PROBLEM REQUIREMENTS
Pull every line with "polar" from the data below and copy it.

GIVEN DATA
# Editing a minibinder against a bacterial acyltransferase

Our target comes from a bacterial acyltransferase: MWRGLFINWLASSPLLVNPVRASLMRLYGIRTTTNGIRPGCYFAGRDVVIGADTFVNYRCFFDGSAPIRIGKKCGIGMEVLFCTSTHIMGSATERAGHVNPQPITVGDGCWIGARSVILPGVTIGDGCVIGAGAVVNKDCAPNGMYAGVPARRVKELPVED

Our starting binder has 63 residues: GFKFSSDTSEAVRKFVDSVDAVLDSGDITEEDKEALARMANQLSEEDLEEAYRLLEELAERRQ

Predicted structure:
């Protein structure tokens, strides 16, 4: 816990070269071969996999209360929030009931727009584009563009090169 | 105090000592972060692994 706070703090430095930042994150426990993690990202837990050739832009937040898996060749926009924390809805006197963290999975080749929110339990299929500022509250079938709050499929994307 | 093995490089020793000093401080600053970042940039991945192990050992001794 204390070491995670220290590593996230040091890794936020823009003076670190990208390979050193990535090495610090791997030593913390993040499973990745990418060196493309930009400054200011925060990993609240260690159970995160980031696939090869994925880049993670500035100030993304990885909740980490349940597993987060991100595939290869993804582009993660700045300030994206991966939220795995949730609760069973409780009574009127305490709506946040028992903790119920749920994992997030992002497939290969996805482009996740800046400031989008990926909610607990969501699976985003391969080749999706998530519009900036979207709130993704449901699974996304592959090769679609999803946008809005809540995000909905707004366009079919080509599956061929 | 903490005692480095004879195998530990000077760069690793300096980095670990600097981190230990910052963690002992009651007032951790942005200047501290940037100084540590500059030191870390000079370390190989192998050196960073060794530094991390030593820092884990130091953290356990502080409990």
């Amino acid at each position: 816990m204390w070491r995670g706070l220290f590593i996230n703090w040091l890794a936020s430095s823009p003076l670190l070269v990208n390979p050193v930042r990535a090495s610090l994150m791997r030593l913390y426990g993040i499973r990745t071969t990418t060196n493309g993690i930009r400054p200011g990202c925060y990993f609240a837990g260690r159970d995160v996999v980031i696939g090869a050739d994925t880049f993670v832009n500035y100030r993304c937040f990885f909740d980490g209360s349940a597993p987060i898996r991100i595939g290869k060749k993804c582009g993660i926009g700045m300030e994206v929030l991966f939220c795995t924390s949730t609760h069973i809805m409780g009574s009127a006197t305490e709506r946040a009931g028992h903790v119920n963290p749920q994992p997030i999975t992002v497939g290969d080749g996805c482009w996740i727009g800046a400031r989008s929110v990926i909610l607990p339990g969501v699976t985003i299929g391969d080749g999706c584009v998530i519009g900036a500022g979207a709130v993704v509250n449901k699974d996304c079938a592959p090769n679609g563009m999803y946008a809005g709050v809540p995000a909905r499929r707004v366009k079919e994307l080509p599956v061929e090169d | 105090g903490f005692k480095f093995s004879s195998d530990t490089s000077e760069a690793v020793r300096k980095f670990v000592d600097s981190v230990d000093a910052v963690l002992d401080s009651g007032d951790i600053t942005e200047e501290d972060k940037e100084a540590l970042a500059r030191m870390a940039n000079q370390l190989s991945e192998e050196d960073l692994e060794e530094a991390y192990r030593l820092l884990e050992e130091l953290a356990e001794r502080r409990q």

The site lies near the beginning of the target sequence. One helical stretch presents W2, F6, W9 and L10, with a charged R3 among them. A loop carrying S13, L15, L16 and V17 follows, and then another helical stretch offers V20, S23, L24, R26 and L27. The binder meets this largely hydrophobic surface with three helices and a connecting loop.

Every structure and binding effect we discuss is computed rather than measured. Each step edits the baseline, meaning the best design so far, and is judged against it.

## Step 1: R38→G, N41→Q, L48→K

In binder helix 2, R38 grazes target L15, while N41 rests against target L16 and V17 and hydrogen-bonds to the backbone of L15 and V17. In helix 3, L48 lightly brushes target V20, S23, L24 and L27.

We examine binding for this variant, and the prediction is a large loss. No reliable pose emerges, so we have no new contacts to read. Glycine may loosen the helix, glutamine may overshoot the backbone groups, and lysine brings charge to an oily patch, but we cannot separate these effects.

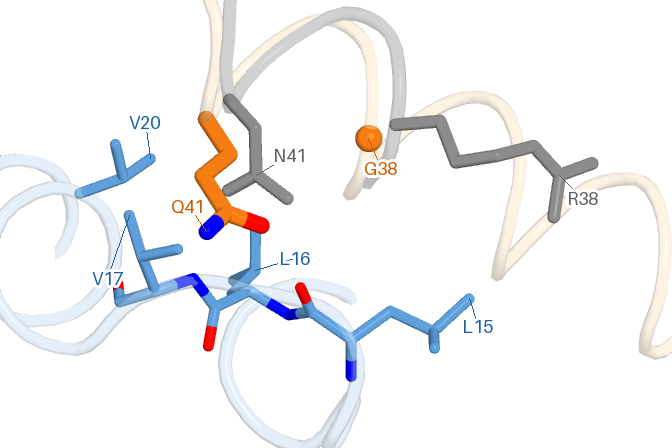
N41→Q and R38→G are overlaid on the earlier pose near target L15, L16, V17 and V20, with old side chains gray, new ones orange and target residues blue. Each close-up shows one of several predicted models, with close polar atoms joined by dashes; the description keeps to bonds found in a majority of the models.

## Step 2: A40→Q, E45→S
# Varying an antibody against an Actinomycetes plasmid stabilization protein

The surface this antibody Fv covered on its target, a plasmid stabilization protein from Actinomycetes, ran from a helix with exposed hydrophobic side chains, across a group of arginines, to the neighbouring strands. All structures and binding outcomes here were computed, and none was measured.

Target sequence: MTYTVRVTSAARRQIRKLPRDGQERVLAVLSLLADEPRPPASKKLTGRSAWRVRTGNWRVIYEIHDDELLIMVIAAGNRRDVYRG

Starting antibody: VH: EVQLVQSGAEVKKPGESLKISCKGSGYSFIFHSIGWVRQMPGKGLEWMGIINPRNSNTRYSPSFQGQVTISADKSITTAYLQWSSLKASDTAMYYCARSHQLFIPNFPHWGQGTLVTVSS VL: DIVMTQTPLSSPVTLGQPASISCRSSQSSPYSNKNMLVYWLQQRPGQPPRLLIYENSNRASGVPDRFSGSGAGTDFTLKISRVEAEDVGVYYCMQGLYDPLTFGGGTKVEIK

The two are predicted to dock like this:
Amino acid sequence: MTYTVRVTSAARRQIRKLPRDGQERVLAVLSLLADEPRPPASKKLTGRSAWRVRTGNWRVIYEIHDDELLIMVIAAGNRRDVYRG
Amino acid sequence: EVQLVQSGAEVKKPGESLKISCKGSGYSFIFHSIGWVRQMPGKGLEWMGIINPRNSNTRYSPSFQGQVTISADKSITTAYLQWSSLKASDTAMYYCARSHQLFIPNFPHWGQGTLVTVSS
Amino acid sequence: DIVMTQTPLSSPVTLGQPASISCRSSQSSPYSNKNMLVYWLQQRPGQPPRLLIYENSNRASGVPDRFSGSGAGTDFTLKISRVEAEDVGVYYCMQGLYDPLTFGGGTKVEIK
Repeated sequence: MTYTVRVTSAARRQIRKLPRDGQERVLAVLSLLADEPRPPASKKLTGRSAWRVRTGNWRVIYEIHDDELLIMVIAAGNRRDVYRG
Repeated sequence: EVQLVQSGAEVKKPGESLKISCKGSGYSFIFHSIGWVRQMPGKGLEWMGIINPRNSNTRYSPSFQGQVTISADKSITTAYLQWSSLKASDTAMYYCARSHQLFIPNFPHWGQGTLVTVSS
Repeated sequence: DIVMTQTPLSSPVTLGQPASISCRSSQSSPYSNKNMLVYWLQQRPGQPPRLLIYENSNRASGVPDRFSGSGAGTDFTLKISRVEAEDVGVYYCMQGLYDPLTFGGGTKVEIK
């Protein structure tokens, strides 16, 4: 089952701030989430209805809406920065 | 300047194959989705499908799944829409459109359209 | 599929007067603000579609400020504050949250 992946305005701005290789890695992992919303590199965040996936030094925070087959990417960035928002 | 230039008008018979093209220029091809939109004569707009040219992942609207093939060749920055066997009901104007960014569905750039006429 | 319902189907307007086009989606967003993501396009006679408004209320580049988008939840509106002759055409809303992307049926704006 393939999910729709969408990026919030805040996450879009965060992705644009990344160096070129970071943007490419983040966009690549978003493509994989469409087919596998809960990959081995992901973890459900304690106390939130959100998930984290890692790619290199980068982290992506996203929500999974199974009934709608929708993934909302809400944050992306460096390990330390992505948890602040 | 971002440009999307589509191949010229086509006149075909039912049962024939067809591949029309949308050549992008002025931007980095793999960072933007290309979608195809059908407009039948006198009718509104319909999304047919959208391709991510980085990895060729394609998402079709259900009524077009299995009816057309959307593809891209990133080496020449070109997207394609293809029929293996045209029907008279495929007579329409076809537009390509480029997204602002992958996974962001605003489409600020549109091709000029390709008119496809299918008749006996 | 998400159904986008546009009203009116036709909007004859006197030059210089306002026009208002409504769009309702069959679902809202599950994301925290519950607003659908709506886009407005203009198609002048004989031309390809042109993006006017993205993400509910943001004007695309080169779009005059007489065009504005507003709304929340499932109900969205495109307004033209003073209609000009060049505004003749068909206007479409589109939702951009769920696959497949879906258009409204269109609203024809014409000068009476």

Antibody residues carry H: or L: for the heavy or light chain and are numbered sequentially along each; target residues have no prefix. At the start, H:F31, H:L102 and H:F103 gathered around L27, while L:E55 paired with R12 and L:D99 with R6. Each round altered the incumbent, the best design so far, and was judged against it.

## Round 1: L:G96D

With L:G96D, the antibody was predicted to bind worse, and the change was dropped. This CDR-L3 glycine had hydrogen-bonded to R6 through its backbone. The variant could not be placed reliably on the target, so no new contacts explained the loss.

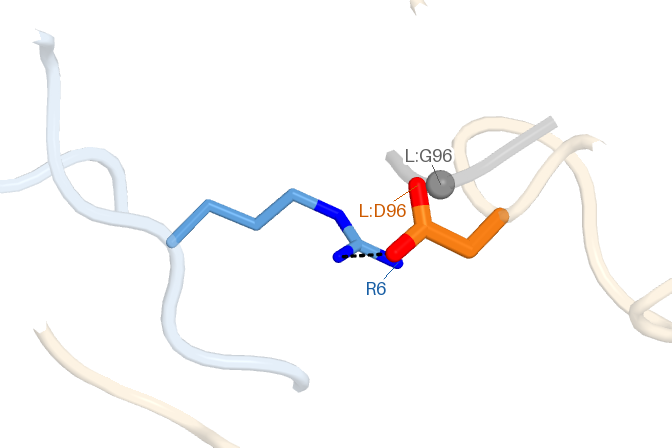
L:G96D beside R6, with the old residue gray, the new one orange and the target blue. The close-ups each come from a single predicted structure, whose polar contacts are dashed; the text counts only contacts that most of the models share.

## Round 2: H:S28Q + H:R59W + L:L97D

REPLY
N41→Q and R38→G are overlaid on the earlier pose near target L15, L16, V17 and V20, with old side chains gray, new ones orange and target residues blue. Each close-up shows one of several predicted models, with close polar atoms joined by dashes; the description keeps to bonds found in a majority of the models.
L:G96D beside R6, with the old residue gray, the new one orange and the target blue. The close-ups each come from a single predicted structure, whose polar contacts are dashed; the text counts only contacts that most of the models share.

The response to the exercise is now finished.